■ **Recorded information**
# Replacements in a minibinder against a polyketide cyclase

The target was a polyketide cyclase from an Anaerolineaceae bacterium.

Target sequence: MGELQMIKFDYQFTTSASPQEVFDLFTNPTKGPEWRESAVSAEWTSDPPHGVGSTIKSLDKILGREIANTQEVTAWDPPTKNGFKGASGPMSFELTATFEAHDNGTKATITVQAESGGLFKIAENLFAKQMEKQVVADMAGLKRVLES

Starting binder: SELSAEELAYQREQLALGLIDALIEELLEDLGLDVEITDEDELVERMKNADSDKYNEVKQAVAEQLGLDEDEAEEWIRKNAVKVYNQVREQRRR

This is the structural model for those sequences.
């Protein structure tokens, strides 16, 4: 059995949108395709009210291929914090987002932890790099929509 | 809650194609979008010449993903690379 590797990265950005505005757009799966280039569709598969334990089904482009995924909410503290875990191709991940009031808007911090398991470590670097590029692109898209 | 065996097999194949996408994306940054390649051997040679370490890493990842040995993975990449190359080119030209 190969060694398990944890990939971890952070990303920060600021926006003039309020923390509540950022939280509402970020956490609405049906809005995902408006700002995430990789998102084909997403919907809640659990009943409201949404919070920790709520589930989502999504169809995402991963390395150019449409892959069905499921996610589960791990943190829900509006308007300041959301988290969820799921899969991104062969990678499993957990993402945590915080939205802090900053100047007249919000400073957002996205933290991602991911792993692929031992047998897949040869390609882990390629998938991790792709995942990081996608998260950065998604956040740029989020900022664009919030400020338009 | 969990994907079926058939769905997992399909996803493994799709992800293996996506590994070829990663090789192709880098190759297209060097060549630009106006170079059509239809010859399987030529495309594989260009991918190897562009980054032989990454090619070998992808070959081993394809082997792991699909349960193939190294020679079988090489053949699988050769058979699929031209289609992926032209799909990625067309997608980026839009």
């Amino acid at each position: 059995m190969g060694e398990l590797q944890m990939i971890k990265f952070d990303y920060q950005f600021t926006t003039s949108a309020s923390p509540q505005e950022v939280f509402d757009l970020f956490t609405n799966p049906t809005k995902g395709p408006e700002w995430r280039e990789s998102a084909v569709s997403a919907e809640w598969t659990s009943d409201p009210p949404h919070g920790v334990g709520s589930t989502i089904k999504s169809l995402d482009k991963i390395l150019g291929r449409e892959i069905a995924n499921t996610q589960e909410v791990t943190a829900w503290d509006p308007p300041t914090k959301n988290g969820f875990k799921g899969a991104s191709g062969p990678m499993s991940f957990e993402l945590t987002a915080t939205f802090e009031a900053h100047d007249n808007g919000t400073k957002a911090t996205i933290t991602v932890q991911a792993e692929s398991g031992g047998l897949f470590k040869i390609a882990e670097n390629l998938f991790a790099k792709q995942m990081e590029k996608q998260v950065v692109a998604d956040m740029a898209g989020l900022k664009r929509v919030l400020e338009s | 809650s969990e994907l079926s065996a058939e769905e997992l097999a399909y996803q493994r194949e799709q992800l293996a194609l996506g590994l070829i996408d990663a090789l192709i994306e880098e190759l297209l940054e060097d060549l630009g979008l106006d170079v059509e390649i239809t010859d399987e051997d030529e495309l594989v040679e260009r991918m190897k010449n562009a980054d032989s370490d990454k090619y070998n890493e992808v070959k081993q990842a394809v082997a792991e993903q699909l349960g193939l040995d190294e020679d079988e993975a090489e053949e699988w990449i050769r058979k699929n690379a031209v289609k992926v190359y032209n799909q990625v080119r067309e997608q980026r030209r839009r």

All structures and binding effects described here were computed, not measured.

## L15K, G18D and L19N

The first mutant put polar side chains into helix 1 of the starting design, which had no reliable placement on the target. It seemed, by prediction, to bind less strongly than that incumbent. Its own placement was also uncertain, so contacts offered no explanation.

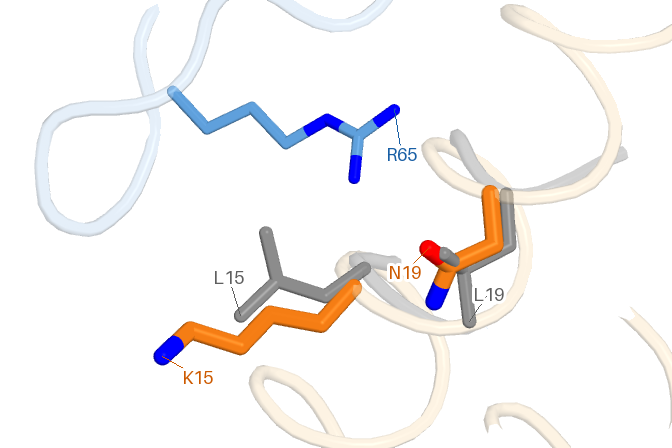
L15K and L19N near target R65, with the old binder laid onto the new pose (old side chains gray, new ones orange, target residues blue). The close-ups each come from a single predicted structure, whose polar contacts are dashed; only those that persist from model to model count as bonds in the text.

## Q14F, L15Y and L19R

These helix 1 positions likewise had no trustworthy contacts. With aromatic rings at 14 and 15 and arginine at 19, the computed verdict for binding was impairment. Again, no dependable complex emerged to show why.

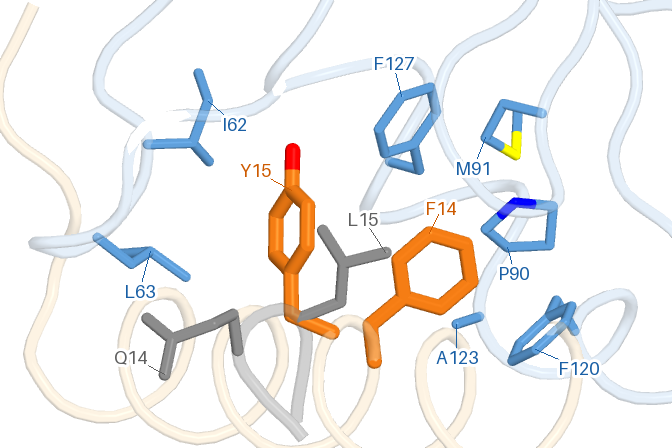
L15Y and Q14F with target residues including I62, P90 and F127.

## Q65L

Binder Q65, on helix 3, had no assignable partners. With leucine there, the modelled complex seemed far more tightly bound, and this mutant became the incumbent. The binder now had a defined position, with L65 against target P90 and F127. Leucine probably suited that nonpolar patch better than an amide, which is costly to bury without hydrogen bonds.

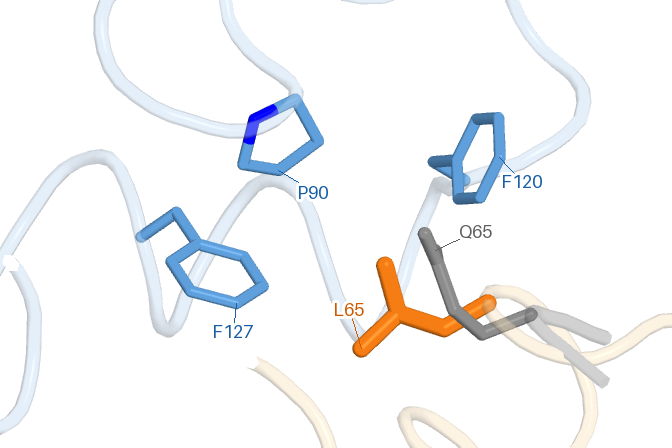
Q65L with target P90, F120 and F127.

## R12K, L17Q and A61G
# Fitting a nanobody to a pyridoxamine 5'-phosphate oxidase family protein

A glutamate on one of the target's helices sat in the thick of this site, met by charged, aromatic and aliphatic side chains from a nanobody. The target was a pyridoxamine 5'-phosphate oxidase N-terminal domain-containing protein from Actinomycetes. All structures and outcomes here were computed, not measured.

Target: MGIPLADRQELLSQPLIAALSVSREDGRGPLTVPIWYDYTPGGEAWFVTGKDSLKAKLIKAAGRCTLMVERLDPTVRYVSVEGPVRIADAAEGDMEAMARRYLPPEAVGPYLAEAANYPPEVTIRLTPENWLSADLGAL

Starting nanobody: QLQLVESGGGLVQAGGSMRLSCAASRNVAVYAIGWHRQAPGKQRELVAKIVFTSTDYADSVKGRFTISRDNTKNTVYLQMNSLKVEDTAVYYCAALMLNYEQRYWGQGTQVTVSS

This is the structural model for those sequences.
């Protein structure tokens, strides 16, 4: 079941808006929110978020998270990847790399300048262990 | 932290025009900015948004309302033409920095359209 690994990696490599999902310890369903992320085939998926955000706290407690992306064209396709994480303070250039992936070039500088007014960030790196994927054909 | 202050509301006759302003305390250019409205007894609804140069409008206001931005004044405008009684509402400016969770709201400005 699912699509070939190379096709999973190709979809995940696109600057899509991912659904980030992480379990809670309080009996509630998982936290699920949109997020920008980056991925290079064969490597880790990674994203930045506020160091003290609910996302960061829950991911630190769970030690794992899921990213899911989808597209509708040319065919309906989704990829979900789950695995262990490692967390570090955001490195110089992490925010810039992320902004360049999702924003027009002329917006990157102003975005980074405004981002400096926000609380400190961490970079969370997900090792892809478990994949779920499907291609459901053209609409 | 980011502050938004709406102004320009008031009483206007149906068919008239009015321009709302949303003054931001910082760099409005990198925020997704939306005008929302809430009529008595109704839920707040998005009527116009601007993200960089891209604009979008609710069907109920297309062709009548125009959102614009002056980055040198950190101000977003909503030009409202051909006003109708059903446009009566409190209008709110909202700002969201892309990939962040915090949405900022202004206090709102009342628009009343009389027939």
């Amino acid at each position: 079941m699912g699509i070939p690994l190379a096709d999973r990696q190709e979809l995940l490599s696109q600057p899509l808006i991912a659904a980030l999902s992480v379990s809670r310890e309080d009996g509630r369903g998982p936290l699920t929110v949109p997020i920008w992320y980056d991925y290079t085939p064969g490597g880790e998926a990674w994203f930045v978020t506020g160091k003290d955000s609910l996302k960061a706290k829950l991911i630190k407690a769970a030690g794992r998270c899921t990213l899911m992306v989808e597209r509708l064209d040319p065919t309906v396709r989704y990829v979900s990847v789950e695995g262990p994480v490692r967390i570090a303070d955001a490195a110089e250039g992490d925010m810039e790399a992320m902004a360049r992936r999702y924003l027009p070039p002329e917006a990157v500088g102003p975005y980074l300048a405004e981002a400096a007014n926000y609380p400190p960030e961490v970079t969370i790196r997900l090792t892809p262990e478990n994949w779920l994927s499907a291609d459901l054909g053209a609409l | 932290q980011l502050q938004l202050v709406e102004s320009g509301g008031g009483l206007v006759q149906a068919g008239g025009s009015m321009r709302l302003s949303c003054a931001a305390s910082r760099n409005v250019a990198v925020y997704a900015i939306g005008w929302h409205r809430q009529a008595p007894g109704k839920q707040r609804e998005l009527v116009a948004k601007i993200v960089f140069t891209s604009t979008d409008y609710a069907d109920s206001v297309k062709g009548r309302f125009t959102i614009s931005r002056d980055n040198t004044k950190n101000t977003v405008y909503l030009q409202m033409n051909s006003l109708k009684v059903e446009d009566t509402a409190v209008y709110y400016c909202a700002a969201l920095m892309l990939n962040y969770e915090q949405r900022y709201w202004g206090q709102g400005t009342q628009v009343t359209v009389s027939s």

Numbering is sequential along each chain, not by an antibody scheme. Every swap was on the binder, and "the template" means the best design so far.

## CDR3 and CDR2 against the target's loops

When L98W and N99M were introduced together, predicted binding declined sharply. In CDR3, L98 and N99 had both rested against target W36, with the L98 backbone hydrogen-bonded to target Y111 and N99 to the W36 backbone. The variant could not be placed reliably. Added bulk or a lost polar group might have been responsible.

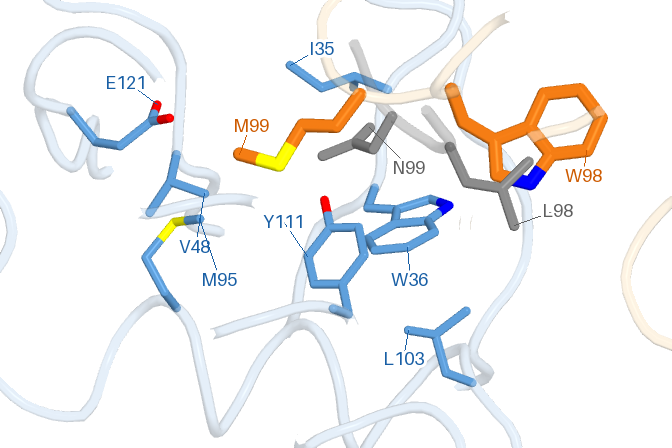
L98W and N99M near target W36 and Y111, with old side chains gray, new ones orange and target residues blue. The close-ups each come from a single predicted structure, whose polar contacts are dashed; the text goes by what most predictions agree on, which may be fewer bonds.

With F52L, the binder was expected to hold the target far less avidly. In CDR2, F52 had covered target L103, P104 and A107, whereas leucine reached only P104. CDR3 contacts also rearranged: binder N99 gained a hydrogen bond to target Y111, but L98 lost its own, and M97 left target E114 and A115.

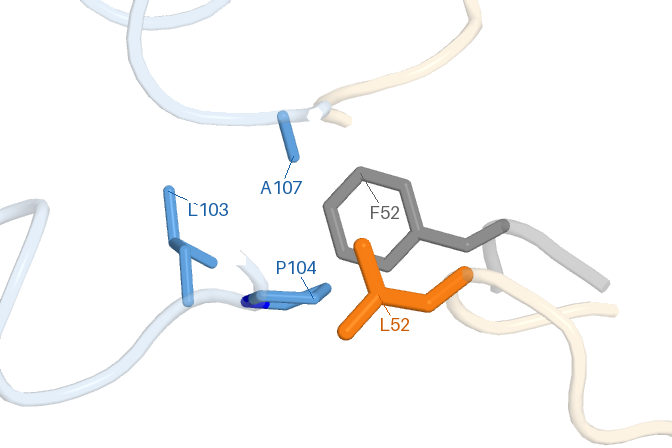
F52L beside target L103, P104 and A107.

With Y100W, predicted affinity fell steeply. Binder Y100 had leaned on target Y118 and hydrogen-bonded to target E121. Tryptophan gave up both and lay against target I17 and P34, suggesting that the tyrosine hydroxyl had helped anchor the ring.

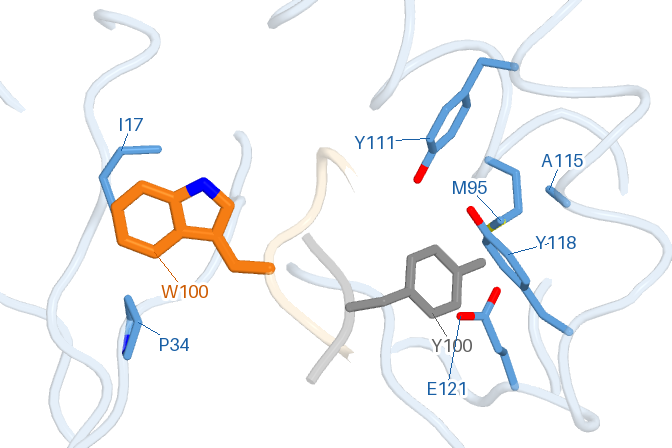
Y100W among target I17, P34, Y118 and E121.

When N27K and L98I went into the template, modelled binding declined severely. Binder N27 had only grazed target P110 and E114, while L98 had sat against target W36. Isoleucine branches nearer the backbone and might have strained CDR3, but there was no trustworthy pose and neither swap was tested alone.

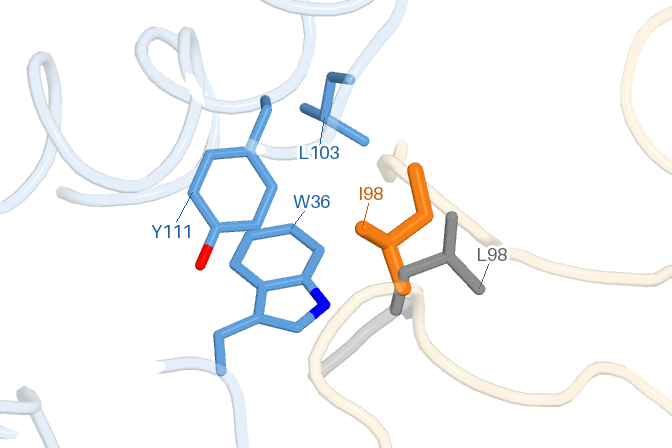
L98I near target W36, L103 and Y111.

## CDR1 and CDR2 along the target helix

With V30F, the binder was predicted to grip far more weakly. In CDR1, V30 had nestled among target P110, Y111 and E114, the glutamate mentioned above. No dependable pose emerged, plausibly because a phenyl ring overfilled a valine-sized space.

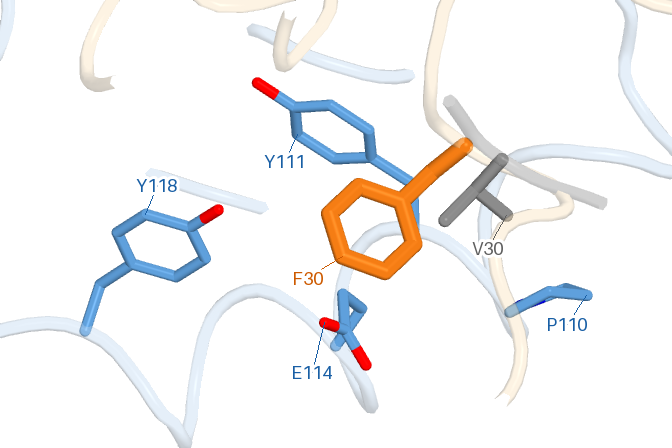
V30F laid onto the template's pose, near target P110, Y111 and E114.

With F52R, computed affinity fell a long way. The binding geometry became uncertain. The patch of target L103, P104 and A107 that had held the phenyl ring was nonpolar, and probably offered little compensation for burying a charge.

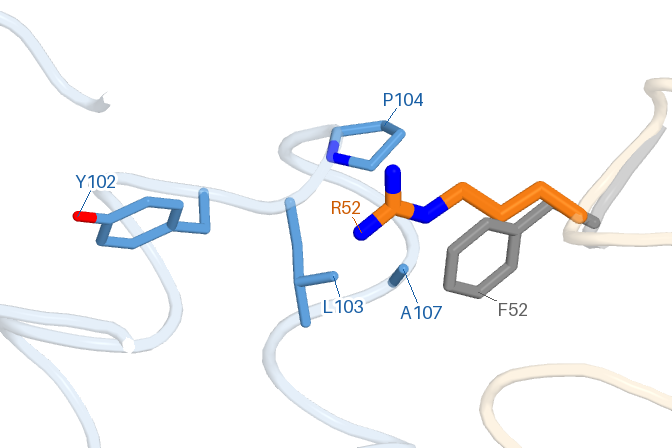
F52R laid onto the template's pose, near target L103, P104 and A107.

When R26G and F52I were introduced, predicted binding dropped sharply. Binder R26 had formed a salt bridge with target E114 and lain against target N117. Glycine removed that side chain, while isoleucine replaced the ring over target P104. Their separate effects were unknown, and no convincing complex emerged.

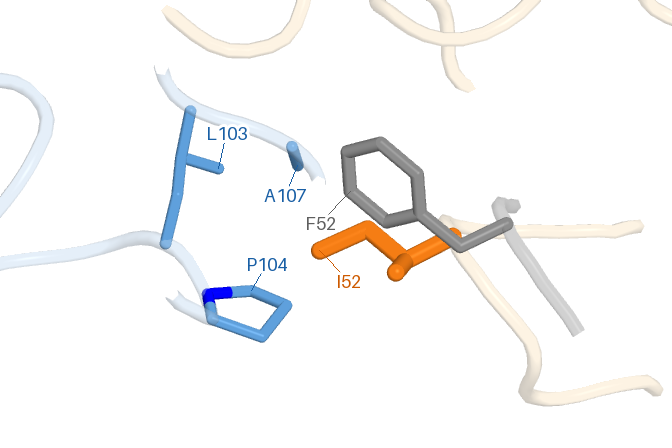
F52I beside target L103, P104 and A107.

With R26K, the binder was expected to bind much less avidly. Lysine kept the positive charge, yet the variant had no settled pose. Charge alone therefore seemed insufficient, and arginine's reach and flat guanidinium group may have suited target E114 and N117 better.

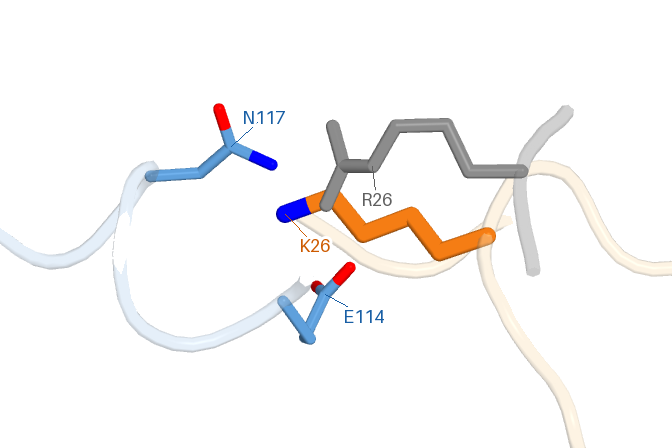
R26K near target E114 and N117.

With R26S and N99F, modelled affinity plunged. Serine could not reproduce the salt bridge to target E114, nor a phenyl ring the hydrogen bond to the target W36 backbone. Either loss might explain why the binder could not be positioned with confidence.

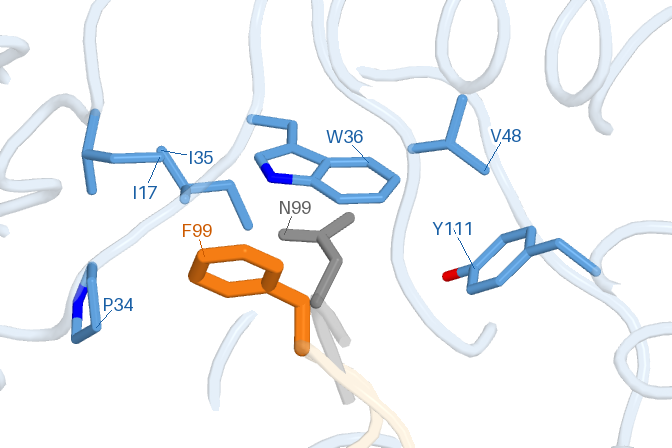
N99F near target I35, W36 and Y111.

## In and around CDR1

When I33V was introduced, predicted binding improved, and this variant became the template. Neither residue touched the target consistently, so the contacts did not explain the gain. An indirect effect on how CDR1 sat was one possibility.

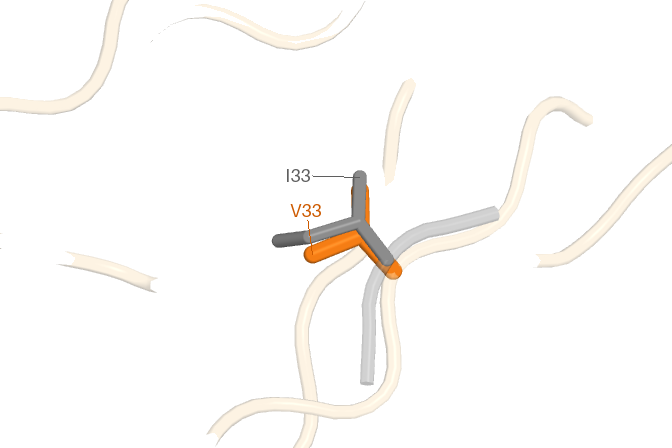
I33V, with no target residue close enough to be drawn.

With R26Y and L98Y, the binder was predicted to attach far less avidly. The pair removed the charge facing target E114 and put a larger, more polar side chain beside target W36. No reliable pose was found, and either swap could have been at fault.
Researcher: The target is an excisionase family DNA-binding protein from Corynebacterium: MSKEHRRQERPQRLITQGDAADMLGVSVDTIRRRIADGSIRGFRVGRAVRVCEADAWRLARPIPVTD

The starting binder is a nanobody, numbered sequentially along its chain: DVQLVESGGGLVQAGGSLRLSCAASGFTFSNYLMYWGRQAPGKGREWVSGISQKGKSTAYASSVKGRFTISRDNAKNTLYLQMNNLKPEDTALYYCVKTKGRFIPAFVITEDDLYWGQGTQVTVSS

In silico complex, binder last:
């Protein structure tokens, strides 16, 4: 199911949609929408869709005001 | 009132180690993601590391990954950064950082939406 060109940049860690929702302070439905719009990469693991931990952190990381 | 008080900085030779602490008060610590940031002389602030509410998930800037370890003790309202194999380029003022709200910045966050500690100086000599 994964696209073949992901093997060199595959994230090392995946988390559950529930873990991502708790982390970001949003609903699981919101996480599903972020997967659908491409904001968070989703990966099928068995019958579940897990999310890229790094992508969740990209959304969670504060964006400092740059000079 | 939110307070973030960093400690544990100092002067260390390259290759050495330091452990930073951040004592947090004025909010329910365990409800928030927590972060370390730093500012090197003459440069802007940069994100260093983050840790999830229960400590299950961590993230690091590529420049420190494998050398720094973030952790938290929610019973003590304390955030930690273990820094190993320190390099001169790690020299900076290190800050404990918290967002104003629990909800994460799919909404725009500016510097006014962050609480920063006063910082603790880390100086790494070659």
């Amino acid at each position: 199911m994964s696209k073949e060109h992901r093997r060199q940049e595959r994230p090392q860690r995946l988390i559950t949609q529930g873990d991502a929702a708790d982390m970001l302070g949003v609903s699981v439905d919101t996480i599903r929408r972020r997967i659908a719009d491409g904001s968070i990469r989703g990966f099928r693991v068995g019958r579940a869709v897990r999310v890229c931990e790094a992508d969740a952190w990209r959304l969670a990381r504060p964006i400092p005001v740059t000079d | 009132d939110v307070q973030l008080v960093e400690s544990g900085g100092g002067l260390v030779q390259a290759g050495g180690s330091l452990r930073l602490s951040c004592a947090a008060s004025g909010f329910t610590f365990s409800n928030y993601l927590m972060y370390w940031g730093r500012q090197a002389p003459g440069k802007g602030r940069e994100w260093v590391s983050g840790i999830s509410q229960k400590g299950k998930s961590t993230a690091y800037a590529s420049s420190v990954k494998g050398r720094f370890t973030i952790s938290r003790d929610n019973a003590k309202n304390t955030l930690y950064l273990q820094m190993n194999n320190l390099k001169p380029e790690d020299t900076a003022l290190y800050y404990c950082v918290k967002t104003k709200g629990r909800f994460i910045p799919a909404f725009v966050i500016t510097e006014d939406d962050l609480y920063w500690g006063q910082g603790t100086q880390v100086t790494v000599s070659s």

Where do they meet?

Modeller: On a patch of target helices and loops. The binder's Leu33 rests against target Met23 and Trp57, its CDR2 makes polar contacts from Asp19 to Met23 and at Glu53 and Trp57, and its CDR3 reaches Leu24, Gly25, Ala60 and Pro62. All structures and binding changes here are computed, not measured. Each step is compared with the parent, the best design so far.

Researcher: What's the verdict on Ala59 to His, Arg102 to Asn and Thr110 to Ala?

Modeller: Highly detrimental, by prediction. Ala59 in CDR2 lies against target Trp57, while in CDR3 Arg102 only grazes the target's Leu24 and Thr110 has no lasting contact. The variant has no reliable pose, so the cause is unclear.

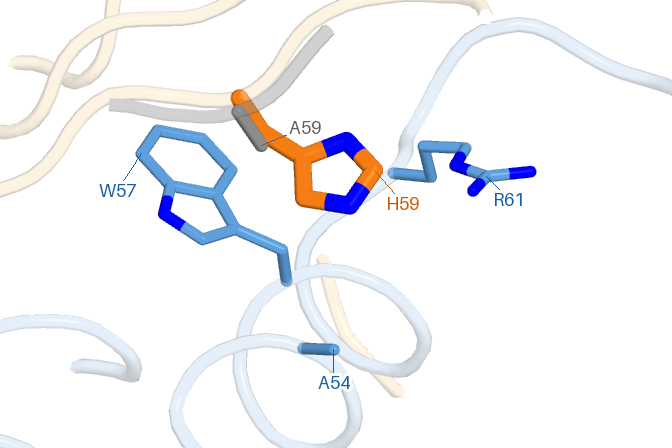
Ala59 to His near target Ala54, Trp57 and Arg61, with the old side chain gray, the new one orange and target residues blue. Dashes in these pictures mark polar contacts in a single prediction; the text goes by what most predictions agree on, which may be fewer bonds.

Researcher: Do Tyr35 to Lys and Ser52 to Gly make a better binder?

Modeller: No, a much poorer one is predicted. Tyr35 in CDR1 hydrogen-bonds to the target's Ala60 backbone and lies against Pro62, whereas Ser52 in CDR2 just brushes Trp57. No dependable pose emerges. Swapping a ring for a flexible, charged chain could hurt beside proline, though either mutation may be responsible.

■ **Goal of the exercise**
Look at the material above and copy, word for word, its lines from the first through the one containing "The target was a polyketide".

■ **Response**
# Replacements in a minibinder against a polyketide cyclase

The target was a polyketide cyclase from an Anaerolineaceae bacterium.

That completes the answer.